Exercise :: Set down each entry below exactly as it stands.

Input for this task ::
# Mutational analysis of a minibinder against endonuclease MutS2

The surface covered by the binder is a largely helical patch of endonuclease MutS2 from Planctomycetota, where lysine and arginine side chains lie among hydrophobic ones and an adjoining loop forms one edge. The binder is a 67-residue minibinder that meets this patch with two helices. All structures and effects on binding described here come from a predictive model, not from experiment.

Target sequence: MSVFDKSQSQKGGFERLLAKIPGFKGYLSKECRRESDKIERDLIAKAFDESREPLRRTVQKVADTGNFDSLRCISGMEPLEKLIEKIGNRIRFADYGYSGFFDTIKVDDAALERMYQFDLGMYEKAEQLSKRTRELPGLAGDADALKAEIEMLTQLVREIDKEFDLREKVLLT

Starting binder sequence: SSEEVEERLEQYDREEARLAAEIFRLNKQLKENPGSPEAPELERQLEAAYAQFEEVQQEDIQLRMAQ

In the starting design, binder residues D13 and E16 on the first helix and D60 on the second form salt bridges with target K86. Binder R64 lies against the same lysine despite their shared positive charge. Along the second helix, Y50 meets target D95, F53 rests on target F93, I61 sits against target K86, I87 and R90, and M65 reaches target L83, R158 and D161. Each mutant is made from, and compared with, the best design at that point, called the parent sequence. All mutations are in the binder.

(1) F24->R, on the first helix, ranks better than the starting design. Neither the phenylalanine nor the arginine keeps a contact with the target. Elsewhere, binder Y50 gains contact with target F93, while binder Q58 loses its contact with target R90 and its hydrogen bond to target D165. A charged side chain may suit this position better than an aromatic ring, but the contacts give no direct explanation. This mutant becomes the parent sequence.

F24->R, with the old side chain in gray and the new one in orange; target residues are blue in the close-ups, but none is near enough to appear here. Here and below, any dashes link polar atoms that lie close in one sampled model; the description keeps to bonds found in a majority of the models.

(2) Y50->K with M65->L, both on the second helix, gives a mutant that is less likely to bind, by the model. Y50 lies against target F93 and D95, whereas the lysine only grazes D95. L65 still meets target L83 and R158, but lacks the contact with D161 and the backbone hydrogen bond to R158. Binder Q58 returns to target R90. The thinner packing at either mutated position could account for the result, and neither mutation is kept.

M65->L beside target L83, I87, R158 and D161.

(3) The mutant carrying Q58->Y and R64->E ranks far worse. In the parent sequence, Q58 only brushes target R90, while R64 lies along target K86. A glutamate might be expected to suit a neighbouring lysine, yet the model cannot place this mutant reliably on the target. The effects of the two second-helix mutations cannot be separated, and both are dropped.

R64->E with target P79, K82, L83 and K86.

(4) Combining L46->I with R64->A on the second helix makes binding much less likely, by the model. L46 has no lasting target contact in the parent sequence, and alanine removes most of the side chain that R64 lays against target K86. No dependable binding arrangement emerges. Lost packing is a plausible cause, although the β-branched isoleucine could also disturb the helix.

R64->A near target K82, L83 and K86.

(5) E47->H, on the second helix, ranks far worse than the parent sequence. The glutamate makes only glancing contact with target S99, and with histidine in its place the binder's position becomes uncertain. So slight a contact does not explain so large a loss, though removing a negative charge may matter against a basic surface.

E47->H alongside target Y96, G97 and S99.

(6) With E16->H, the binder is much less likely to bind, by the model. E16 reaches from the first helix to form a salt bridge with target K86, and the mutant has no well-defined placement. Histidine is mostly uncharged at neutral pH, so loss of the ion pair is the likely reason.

Expected answer ::
# Mutational analysis of a minibinder against endonuclease MutS2

The surface covered by the binder is a largely helical patch of endonuclease MutS2 from Planctomycetota, where lysine and arginine side chains lie among hydrophobic ones and an adjoining loop forms one edge. The binder is a 67-residue minibinder that meets this patch with two helices. All structures and effects on binding described here come from a predictive model, not from experiment.

Target sequence: MSVFDKSQSQKGGFERLLAKIPGFKGYLSKECRRESDKIERDLIAKAFDESREPLRRTVQKVADTGNFDSLRCISGMEPLEKLIEKIGNRIRFADYGYSGFFDTIKVDDAALERMYQFDLGMYEKAEQLSKRTRELPGLAGDADALKAEIEMLTQLVREIDKEFDLREKVLLT

Starting binder sequence: SSEEVEERLEQYDREEARLAAEIFRLNKQLKENPGSPEAPELERQLEAAYAQFEEVQQEDIQLRMAQ

In the starting design, binder residues D13 and E16 on the first helix and D60 on the second form salt bridges with target K86. Binder R64 lies against the same lysine despite their shared positive charge. Along the second helix, Y50 meets target D95, F53 rests on target F93, I61 sits against target K86, I87 and R90, and M65 reaches target L83, R158 and D161. Each mutant is made from, and compared with, the best design at that point, called the parent sequence. All mutations are in the binder.

(1) F24->R, on the first helix, ranks better than the starting design. Neither the phenylalanine nor the arginine keeps a contact with the target. Elsewhere, binder Y50 gains contact with target F93, while binder Q58 loses its contact with target R90 and its hydrogen bond to target D165. A charged side chain may suit this position better than an aromatic ring, but the contacts give no direct explanation. This mutant becomes the parent sequence.

F24->R, with the old side chain in gray and the new one in orange; target residues are blue in the close-ups, but none is near enough to appear here. Here and below, any dashes link polar atoms that lie close in one sampled model; the description keeps to bonds found in a majority of the models.

(2) Y50->K with M65->L, both on the second helix, gives a mutant that is less likely to bind, by the model. Y50 lies against target F93 and D95, whereas the lysine only grazes D95. L65 still meets target L83 and R158, but lacks the contact with D161 and the backbone hydrogen bond to R158. Binder Q58 returns to target R90. The thinner packing at either mutated position could account for the result, and neither mutation is kept.

M65->L beside target L83, I87, R158 and D161.

(3) The mutant carrying Q58->Y and R64->E ranks far worse. In the parent sequence, Q58 only brushes target R90, while R64 lies along target K86. A glutamate might be expected to suit a neighbouring lysine, yet the model cannot place this mutant reliably on the target. The effects of the two second-helix mutations cannot be separated, and both are dropped.

R64->E with target P79, K82, L83 and K86.

(4) Combining L46->I with R64->A on the second helix makes binding much less likely, by the model. L46 has no lasting target contact in the parent sequence, and alanine removes most of the side chain that R64 lays against target K86. No dependable binding arrangement emerges. Lost packing is a plausible cause, although the β-branched isoleucine could also disturb the helix.

R64->A near target K82, L83 and K86.

(5) E47->H, on the second helix, ranks far worse than the parent sequence. The glutamate makes only glancing contact with target S99, and with histidine in its place the binder's position becomes uncertain. So slight a contact does not explain so large a loss, though removing a negative charge may matter against a basic surface.

E47->H alongside target Y96, G97 and S99.

(6) With E16->H, the binder is much less likely to bind, by the model. E16 reaches from the first helix to form a salt bridge with target K86, and the mutant has no well-defined placement. Histidine is mostly uncharged at neutral pH, so loss of the ion pair is the likely reason.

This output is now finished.